In 2001, Concordia University was experiencing problems with some radical Palestinians groups who were anti-Jewish and anti-Israel. My Jewish friends were afraid to walk in the campus wearing a Magen David or a scull-cap. I thought I had to do something. Although I had never thought of getting involved in student politics, I applied in August 2001 for the position of Vice President Advocacy and got the job. I sat on Steering and Senate and managed to work within the university to help my Jewish friends. I talked about the students' fear of anti-Semitism, and this led me working in Health and Safety. I was re-elected in 2002.

God put me in the right place, because on September 9, 2002, former Prime Minister Netanyahu was forbidden to speak at Concordia University, as direct result of actions taken by Palestinians and the extreme left, who oppose America and Israeli. I attended the conference and saw first hand how the riot started. From a peaceful gathering, it soon was filled with hatred as Palestinian student leaders were spewing hate against imperialism, the US and Israel. They then invaded our space, followed by cameras for the local television stations. They provoked students and instigated physical confrontation. Inside the university was another group, who had entered illegally the night before, and they were hurling insults at us JEWS, ZIONISTS, MURDERERS, NAZIS. They were throwing soda bottles and benches at us and tear gas was needed to calm them down.

At Health and Safety, we were asked by the Rector to look at the events of September 9 and develop policies. I knew first hand and could give a full report as to what happened outside and inside the Hall building. I also knew their tactics of intimidation as some radical Muslim groups had kicked me off a radio show. The show dealt with culture and I interviewed women from the Arabic world. They were Jewish, Christian and Muslim and spoke about culture, literature and the idea of knowing one another. I also had indigenous Canadian guests, such as Mohawks etc. In the name of freedom of speech, these radical Muslim groups tried and succeeded for a while to shut me up. I have a voice now and I will not stay quiet.

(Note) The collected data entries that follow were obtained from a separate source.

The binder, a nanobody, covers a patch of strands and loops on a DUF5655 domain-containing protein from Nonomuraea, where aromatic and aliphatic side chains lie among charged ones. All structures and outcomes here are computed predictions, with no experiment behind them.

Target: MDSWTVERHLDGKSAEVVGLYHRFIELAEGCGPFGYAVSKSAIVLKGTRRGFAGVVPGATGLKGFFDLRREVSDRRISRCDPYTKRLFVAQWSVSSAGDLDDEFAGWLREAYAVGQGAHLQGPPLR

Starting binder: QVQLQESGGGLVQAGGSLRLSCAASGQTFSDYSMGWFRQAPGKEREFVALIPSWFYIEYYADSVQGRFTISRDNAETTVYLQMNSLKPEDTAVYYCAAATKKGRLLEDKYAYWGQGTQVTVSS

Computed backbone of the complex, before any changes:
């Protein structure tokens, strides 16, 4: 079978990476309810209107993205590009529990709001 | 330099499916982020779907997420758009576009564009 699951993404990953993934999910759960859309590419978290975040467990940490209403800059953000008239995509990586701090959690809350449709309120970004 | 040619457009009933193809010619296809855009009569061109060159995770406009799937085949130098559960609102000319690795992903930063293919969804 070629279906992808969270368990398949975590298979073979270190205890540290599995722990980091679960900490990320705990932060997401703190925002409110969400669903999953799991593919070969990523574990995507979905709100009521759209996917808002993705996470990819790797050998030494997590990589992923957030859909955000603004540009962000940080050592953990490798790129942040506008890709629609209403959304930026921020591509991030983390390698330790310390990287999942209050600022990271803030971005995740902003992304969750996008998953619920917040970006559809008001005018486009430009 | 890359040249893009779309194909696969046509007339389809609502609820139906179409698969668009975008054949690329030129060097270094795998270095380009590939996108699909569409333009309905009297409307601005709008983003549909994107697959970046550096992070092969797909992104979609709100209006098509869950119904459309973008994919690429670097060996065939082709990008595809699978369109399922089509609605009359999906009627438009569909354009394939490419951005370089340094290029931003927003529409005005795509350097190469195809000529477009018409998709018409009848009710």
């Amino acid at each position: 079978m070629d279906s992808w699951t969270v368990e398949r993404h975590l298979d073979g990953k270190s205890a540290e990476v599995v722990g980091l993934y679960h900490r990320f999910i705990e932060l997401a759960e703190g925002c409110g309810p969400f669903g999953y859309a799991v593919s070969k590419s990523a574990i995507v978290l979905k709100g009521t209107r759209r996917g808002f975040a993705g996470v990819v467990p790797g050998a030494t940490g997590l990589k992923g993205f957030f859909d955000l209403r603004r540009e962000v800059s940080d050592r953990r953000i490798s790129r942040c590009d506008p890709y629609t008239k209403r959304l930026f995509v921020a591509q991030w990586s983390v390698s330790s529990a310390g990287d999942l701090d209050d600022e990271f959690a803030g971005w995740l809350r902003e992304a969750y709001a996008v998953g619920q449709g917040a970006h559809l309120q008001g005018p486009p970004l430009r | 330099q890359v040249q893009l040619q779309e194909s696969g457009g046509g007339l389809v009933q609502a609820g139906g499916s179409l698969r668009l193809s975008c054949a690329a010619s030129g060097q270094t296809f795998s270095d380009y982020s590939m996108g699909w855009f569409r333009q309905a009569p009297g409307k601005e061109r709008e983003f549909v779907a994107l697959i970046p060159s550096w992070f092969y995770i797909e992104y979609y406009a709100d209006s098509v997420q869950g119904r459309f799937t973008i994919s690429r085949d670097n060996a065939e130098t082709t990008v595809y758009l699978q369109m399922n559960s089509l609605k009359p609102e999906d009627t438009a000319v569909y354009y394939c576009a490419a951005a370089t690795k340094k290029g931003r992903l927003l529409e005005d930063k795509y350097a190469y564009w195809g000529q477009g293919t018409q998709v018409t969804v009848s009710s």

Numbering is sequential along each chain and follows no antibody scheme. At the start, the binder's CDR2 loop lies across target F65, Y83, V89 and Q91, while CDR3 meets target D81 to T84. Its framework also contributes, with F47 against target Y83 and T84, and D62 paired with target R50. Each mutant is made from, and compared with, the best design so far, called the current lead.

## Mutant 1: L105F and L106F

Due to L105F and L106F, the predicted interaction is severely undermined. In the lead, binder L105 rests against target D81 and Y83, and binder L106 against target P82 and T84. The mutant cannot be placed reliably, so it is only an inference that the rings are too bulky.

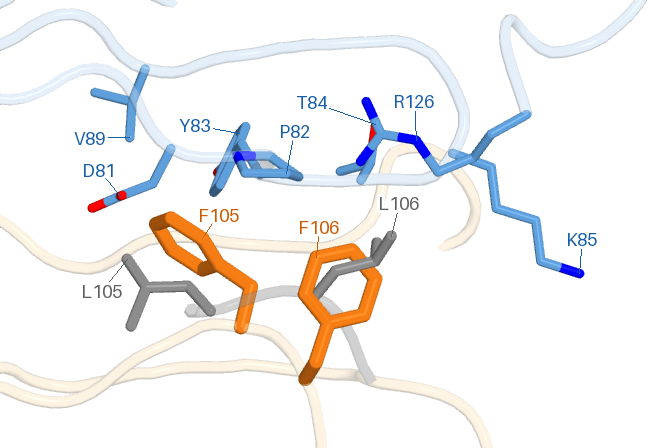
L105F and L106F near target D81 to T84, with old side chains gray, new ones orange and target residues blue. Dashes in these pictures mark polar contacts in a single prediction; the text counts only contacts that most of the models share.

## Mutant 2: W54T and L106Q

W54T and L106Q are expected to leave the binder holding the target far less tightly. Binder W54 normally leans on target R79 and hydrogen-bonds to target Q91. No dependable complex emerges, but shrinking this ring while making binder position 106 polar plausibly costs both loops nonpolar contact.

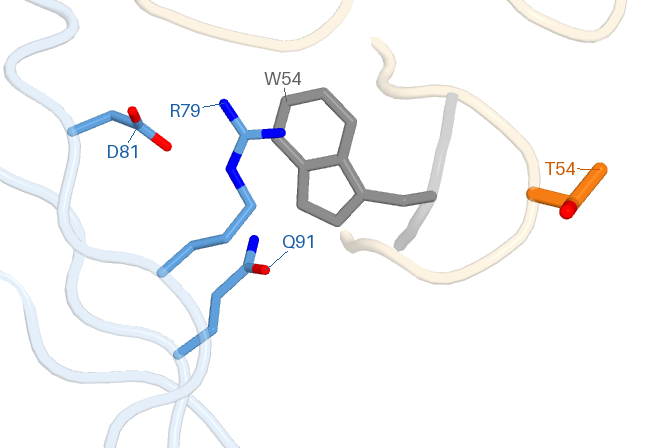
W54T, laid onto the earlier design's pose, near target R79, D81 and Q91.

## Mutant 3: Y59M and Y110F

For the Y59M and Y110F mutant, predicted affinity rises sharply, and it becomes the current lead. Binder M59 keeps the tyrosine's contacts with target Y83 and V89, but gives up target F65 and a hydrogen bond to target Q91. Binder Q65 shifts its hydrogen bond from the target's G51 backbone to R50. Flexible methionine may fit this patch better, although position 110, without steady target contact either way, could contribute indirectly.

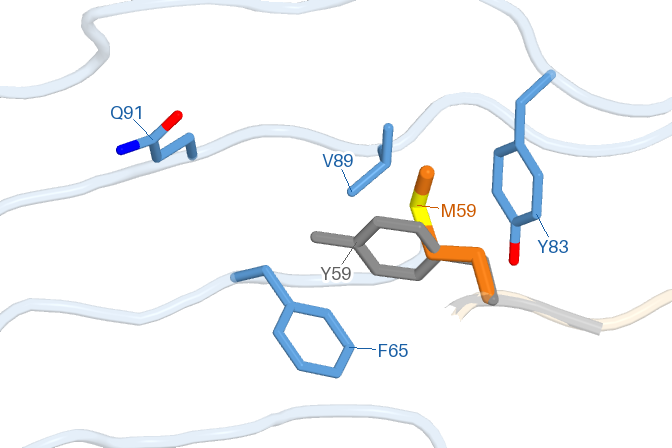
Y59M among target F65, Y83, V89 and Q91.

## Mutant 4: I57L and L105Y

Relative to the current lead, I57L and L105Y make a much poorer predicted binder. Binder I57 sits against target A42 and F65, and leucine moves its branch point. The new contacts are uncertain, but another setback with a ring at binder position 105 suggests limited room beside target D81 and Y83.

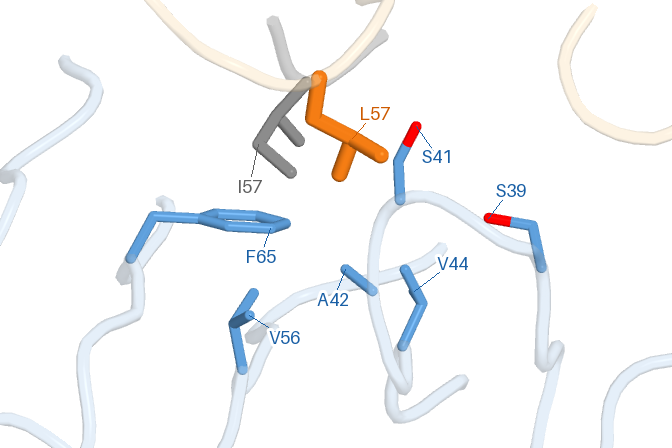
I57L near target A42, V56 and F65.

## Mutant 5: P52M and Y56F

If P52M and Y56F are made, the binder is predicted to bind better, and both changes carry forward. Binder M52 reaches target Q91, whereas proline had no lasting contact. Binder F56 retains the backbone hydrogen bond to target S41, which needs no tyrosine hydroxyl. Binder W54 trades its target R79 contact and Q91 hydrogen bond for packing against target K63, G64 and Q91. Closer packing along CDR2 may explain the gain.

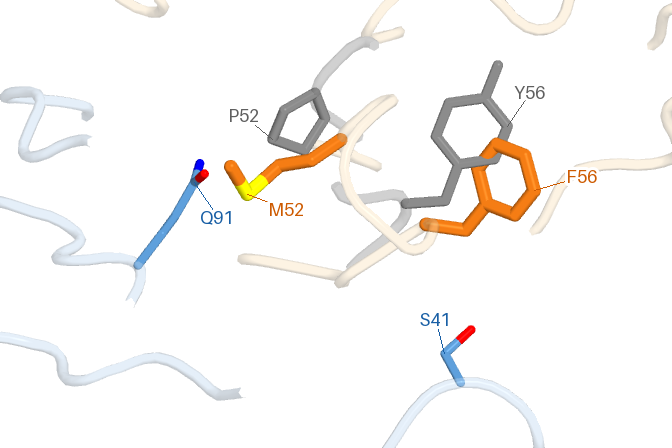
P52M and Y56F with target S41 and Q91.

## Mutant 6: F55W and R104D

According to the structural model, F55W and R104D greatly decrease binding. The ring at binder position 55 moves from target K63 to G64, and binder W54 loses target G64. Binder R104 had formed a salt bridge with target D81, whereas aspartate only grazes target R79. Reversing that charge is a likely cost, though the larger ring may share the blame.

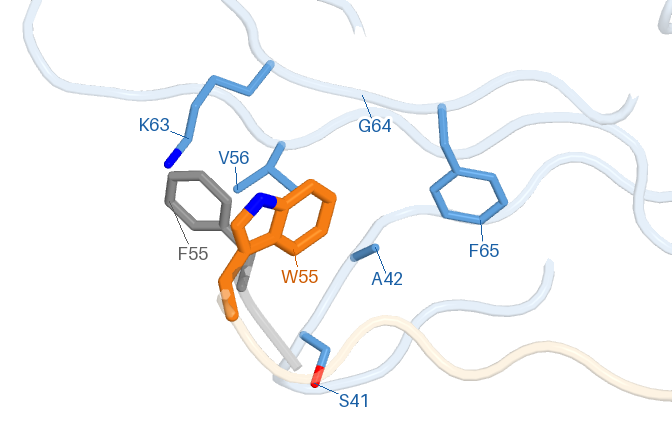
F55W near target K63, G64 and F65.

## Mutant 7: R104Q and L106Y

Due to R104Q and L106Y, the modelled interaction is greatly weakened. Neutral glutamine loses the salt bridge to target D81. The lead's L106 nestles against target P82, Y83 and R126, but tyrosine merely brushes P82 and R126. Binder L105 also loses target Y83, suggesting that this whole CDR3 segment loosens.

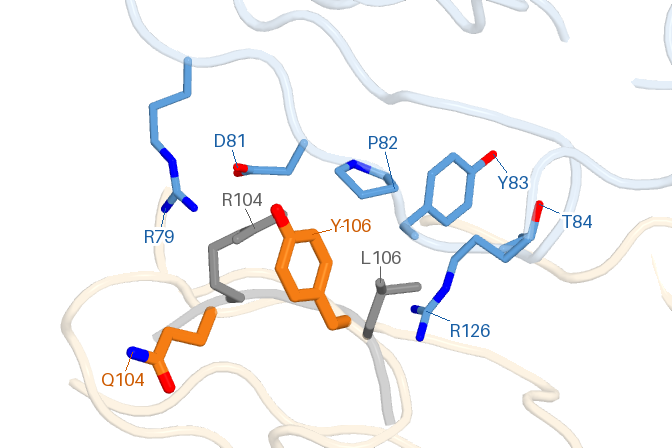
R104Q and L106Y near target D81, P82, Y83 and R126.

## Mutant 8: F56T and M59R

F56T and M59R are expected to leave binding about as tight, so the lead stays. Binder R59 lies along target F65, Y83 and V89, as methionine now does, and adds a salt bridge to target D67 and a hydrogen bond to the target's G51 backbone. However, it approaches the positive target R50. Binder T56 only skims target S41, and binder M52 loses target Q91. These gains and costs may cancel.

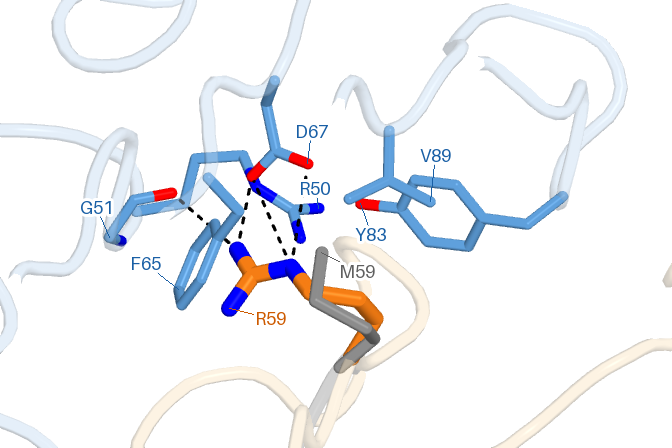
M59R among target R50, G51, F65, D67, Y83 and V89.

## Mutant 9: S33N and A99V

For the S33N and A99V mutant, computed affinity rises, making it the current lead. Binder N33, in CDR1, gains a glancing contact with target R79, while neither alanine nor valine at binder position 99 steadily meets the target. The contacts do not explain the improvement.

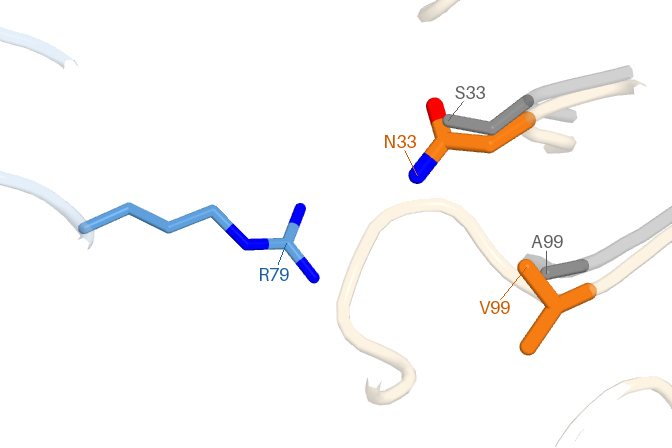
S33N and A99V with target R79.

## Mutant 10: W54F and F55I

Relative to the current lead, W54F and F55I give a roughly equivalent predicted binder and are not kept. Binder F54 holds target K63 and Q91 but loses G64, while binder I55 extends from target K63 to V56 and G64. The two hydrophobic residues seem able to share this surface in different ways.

When I entered the Master's program I decided to write on Jewish women who came from the Middle East or North Africa. As a direct result of research for my term paper on Jewish women who came from Egypt I got in touch with Dr. Ada Aharoni and joined IFLAC and WSPN.

I interviewed many people for my final research, and when I told them that I had tried Islam for a while, they said: I have a cousin, a sister-in-law, a friend who became Muslim when we were in Egypt. They did it for their survival in Cairo or Alexandria. However, after they left Egypt, they all came back to their Jewish roots. One of my friends added, you can understand what we went through and some of the problems we faced.

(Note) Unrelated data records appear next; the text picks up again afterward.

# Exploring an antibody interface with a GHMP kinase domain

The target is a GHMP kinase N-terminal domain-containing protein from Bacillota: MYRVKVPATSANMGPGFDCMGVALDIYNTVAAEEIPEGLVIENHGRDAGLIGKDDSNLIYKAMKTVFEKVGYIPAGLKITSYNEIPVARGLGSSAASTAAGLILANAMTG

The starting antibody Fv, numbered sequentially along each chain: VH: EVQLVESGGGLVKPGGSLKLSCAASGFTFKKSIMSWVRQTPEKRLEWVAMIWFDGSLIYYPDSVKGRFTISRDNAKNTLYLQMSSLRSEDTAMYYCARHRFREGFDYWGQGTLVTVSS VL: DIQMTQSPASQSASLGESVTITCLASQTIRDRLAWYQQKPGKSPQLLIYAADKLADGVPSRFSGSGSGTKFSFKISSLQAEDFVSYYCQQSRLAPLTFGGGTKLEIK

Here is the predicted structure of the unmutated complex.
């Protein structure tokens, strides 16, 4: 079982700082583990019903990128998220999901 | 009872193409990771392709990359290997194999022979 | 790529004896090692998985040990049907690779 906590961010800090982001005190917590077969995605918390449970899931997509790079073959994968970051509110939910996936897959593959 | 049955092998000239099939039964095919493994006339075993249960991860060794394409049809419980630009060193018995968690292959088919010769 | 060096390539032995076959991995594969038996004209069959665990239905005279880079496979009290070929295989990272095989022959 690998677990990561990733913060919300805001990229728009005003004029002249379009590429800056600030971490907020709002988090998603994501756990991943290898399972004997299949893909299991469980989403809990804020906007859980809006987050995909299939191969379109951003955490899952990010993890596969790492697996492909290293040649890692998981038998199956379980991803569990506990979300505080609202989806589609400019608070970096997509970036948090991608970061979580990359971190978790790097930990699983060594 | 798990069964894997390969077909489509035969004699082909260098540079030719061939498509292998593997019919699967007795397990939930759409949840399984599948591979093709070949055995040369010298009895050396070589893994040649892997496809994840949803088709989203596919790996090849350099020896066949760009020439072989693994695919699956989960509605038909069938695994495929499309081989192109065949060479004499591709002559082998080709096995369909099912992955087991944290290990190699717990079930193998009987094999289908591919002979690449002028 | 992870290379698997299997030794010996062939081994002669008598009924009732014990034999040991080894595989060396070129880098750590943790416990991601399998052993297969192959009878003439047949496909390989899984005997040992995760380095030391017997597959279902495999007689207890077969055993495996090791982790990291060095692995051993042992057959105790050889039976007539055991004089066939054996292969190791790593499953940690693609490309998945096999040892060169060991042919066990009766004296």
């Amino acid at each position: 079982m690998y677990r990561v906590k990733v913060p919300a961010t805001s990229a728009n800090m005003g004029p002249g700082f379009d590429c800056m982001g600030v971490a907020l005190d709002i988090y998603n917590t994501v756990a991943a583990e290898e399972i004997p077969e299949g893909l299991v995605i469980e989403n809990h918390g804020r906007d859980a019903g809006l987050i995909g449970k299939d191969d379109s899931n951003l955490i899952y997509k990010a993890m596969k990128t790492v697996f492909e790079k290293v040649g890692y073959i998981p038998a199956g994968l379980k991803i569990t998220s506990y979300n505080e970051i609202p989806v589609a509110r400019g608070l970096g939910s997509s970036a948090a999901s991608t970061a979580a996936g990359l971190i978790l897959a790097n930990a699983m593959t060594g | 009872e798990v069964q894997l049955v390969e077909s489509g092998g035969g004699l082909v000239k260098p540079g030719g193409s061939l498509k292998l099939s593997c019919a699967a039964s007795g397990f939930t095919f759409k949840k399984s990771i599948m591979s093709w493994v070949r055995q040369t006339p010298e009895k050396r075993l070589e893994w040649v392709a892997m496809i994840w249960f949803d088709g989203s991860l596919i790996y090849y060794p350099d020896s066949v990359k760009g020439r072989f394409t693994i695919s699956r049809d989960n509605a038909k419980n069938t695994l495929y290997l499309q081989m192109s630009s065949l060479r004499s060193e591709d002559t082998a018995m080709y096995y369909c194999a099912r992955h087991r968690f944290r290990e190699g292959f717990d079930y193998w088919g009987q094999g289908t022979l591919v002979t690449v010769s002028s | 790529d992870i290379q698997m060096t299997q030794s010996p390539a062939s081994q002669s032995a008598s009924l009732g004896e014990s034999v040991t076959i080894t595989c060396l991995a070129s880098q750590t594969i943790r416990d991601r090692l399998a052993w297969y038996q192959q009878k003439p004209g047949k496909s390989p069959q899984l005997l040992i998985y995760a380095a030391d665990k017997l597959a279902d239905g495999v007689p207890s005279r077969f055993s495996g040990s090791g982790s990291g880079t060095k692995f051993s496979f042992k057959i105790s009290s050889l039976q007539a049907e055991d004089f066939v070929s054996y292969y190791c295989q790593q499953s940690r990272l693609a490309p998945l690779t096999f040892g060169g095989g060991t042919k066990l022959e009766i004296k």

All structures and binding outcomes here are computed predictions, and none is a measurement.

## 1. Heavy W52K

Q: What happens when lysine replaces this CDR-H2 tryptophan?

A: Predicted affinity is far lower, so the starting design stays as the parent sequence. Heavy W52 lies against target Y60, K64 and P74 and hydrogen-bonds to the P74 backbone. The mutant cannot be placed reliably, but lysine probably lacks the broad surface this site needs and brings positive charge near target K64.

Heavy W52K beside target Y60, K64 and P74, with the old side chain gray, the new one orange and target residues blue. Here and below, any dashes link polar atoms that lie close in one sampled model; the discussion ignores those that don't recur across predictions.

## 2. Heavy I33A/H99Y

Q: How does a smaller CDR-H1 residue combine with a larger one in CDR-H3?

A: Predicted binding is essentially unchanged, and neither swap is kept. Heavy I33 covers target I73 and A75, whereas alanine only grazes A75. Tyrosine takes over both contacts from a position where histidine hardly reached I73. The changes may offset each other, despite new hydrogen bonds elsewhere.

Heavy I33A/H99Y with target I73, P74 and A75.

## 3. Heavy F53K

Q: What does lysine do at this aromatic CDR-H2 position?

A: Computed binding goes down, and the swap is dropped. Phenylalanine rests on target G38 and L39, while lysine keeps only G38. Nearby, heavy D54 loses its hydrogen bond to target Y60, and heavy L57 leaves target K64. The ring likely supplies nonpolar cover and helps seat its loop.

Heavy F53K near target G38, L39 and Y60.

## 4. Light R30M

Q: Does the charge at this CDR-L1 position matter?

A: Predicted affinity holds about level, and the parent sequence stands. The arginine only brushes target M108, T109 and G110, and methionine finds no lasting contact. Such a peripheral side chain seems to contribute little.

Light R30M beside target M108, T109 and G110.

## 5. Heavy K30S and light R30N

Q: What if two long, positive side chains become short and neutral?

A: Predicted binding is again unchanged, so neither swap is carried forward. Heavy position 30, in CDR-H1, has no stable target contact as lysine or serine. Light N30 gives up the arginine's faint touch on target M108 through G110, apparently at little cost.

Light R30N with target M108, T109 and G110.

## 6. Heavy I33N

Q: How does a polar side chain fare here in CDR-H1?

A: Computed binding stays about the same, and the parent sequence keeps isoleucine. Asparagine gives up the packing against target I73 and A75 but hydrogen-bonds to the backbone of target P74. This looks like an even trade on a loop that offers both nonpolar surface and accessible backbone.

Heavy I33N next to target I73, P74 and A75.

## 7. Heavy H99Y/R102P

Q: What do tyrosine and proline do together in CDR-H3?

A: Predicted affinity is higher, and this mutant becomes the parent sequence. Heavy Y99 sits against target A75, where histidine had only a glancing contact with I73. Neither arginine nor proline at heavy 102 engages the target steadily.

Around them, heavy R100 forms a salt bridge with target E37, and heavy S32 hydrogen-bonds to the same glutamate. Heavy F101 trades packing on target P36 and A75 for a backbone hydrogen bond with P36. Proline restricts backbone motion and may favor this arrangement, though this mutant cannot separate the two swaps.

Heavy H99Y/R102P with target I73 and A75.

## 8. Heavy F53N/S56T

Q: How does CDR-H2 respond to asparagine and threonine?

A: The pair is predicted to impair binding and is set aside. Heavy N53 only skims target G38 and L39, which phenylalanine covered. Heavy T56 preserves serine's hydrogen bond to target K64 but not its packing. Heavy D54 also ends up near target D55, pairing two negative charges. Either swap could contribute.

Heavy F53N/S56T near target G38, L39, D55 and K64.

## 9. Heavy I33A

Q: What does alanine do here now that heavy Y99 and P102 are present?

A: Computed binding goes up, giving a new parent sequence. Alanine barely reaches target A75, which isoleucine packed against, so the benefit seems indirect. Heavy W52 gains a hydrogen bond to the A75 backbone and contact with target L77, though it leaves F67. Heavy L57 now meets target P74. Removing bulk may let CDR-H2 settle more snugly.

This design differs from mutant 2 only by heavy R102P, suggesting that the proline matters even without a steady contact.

I did, but what I learnt from them is that you can love the Muslim world, its culture and history, even if at times it is harsh and cruel. My Jewish friends from Egypt are the ones who introduced me to the complexity of the Muslim world and they gave me the gift of love, which means to know the good and the bad and never forget to remain human and open. I guess I was right all those years ago, to think that Jesus was a Jewish man and a Rabbi, since my Jewish friends taught me how to love my neighbour as myself.

I graduated and am now working to document the lives of Jewish women who come from Egypt, North Africa and the Middle East. I plan to produce video and radio documentaries, write articles about my friends, and create a forum where we can discuss, debate ideas and life and be friends.

My aim is to find a solution for peace through love, which means being honest and knowing our strengths and weaknesses.